老管家扒着門縫,明目張膽地往內窺伺,小心肝跟着一顫一顫:皇天不負有心人啊!整夜整夜守株待兔,可下嫖到手了!
門裏,龍慕拉着蔣初坐下,就着闌珊的燈光,左一眼右一眼,把蔣三公子周身上下盱了個遍,啧啧……這面容,這氣度,這似笑非笑的表情,這悠閑自在的坐姿,這裝模作樣的田黃石扇墜……一把握住蔣初的右手,“蔣兄……”
蔣初拍拍他的臉,“體仁兄……”
“叫‘體仁兄’多見外啊,你我知己,蔣兄如不嫌棄,就叫我體仁吧。來,小弟先幹為敬。”說完把酒壇拖過來,“刺啦”一聲揭開封蓋,往桌上一戳,旁邊倆吊蘭頓時蔫頭耷拉腦袋,龍慕暈頭轉向,捂着口鼻沖門外喊:“這是什麽酒?”
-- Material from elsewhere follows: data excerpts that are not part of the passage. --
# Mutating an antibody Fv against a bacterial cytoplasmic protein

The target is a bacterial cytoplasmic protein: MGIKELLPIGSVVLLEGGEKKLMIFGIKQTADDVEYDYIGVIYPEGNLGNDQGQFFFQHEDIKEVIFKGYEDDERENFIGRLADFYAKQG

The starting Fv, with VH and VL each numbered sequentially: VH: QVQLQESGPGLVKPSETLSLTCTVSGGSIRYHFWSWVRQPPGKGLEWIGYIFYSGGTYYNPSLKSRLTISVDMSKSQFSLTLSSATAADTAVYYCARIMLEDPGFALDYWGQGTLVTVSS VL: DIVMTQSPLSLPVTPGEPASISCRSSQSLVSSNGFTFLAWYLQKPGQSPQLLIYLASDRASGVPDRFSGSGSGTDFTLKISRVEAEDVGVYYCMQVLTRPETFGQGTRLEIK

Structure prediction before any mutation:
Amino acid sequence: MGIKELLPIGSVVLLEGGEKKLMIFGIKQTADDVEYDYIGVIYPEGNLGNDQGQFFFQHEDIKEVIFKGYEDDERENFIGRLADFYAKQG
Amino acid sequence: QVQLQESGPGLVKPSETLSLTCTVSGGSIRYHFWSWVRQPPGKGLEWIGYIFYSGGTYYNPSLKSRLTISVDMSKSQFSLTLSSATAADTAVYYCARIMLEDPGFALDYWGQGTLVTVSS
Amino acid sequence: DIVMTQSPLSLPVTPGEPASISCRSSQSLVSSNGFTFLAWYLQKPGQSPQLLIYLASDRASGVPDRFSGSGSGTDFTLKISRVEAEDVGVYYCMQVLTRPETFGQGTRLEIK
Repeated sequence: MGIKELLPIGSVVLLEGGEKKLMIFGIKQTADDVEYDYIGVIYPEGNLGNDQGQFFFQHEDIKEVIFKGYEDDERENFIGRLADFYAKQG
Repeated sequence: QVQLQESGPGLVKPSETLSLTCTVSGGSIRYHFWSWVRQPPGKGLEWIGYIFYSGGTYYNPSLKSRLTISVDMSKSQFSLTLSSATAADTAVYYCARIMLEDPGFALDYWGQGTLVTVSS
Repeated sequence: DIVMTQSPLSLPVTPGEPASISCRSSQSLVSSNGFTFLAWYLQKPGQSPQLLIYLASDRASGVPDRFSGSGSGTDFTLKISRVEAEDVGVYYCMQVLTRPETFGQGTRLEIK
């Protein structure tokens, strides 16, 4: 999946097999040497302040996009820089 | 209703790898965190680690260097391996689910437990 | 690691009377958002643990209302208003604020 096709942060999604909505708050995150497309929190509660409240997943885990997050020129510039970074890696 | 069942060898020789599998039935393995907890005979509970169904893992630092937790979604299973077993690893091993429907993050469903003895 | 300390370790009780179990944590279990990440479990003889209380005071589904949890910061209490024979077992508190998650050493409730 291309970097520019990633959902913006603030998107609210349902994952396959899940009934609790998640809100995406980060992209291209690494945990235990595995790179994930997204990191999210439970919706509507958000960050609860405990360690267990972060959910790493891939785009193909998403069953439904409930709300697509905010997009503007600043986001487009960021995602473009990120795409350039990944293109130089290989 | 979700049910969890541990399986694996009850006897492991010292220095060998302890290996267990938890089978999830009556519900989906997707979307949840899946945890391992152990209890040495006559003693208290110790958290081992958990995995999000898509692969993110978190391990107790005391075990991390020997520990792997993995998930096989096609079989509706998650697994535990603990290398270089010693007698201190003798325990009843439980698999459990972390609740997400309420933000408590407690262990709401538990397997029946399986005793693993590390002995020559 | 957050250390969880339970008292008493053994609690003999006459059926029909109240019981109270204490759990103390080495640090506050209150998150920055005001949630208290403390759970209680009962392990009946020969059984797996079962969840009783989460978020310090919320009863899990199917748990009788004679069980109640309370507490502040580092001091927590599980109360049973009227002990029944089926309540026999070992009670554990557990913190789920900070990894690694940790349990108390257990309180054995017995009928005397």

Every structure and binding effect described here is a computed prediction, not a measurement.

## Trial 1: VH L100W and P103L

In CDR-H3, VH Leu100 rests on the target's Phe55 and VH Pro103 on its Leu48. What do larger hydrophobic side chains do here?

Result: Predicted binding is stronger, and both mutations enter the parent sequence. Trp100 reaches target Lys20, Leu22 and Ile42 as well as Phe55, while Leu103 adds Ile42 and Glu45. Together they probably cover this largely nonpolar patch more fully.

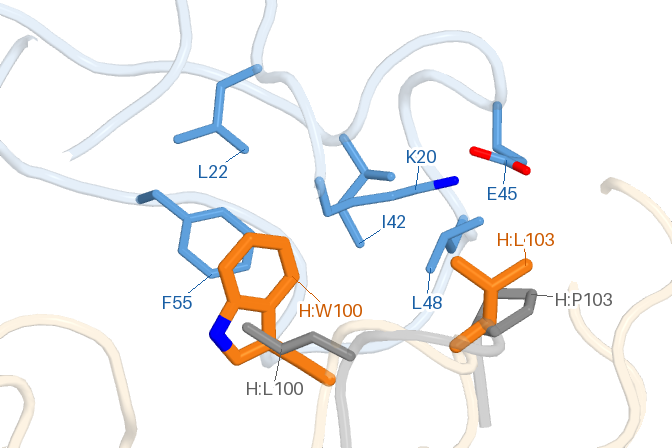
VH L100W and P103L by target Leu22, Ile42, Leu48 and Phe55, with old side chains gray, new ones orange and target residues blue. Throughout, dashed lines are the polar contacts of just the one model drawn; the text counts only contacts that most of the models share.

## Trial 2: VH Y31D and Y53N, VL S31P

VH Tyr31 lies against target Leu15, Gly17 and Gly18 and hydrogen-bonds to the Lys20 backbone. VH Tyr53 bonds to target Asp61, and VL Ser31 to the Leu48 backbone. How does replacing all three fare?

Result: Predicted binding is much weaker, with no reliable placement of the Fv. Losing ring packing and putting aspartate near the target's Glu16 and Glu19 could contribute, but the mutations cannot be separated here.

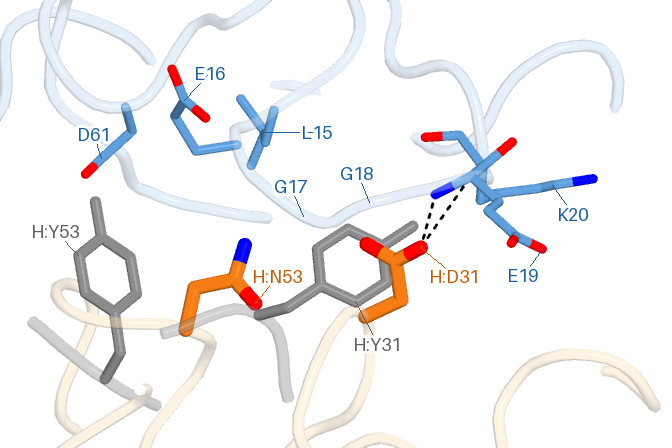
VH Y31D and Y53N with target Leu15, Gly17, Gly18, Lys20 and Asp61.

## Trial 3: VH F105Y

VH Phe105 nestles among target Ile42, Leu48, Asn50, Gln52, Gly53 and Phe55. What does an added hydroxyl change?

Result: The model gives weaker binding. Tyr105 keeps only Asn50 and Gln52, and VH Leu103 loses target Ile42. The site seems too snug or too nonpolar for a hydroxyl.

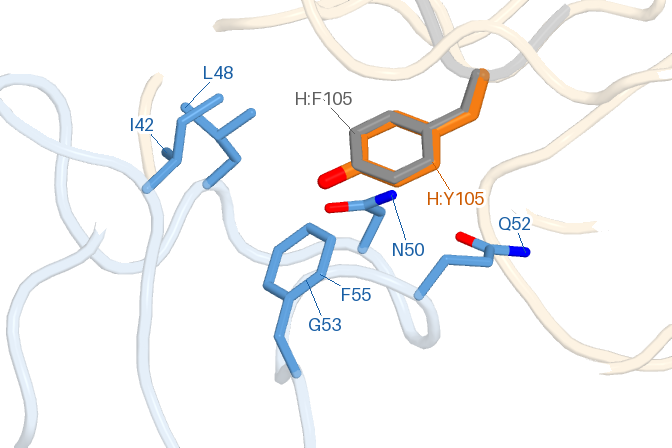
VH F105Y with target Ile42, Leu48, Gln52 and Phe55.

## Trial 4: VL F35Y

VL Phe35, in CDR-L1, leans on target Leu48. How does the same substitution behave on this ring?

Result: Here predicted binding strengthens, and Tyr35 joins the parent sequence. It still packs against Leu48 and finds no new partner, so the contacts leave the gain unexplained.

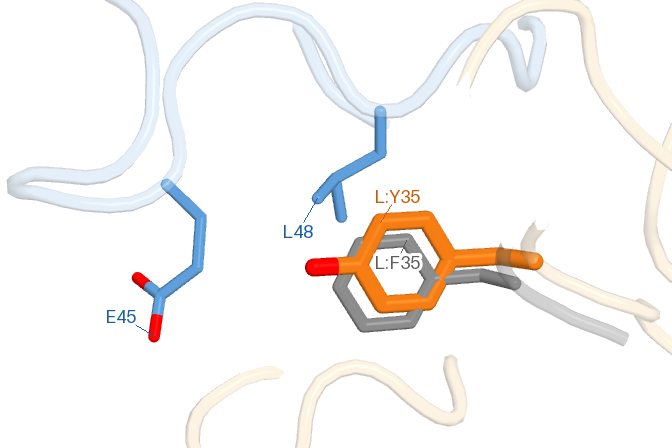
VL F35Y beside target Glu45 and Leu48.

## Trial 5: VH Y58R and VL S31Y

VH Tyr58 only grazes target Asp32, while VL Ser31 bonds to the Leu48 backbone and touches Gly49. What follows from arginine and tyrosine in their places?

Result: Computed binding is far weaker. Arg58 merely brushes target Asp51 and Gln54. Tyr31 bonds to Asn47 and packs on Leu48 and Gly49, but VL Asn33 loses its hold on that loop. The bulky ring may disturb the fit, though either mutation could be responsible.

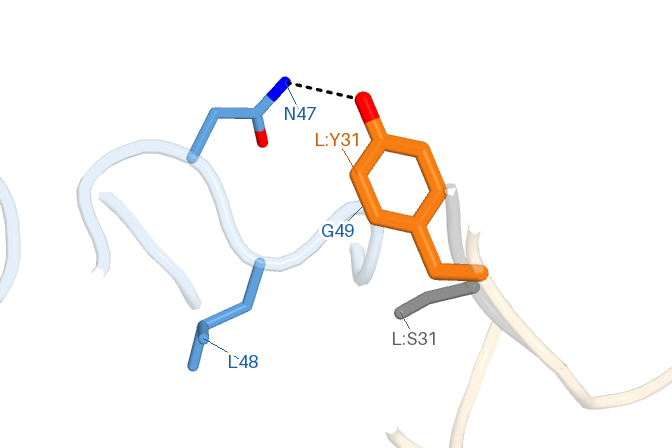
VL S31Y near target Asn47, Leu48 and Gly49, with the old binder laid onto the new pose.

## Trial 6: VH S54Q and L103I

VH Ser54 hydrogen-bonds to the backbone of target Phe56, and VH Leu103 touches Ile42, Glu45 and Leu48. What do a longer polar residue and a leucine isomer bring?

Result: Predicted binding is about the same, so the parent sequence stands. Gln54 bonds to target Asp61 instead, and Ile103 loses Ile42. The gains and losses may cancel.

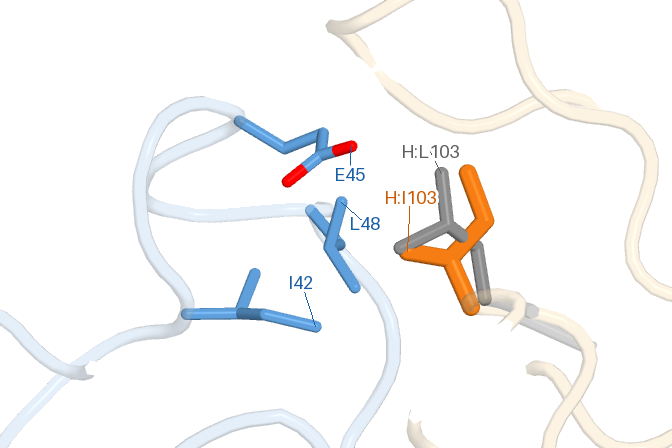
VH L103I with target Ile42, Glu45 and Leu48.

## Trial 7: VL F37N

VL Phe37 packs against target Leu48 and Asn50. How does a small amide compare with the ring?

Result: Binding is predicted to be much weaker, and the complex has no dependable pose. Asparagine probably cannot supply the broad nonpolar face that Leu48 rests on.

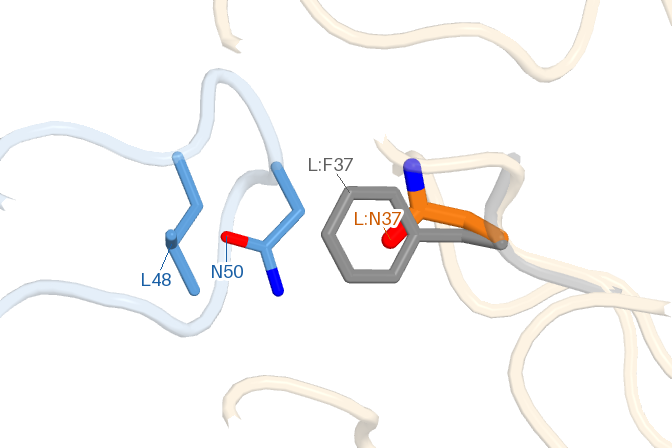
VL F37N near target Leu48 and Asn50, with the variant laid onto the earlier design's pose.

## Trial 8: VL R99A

一個風韻猶存的鸨母扭着水蛇腰走進來,俯身萬福,滿臉堆笑,“公子爺,賤妾小門小戶沒見過大世面,偶爾見一回燒刀子就滿心滿眼感激涕零了。”
龍慕擺擺手,“就這樣吧,找幾個戲子來吹彈助興。”
鸨母磕了個頭,笑說:“公子爺眼光獨到,賤妾就是做戲的人家,您要聽昆腔、弋陽腔還是海鹽腔?”
“撿你們拿手的上。”
鸨母萬福,倒退着出去。
不一會兒,戲子來了,果然很拿手,倆瘦了吧唧的小相公,一個頭發稀疏,一個牙齒稀疏。一個吹拉一個彈唱,饒是缺着門牙愣是一點不耽誤人家唱得感天動地,冒一個字漏一陣風,撲哧撲哧拽海鹽腔:“冤家,閻王在上,勾了妾身不認賬!瞧那邊廂,此乃證物,床!”
龍慕面容一抖,呵呵讪笑,“還挺押韻。”
“确實押韻。”蔣初将杯子斟滿,伸出手,“體仁,請坐。”
龍慕坐下端起杯,“小弟先幹為敬。”剛進嘴,“吱”一聲破音裹着“咕”一陣勁風突然從天而降,龍慕一口酒嗆進氣管裏,這通咳啊!
蔣初拍着後背幫其順氣,“好些了嗎?”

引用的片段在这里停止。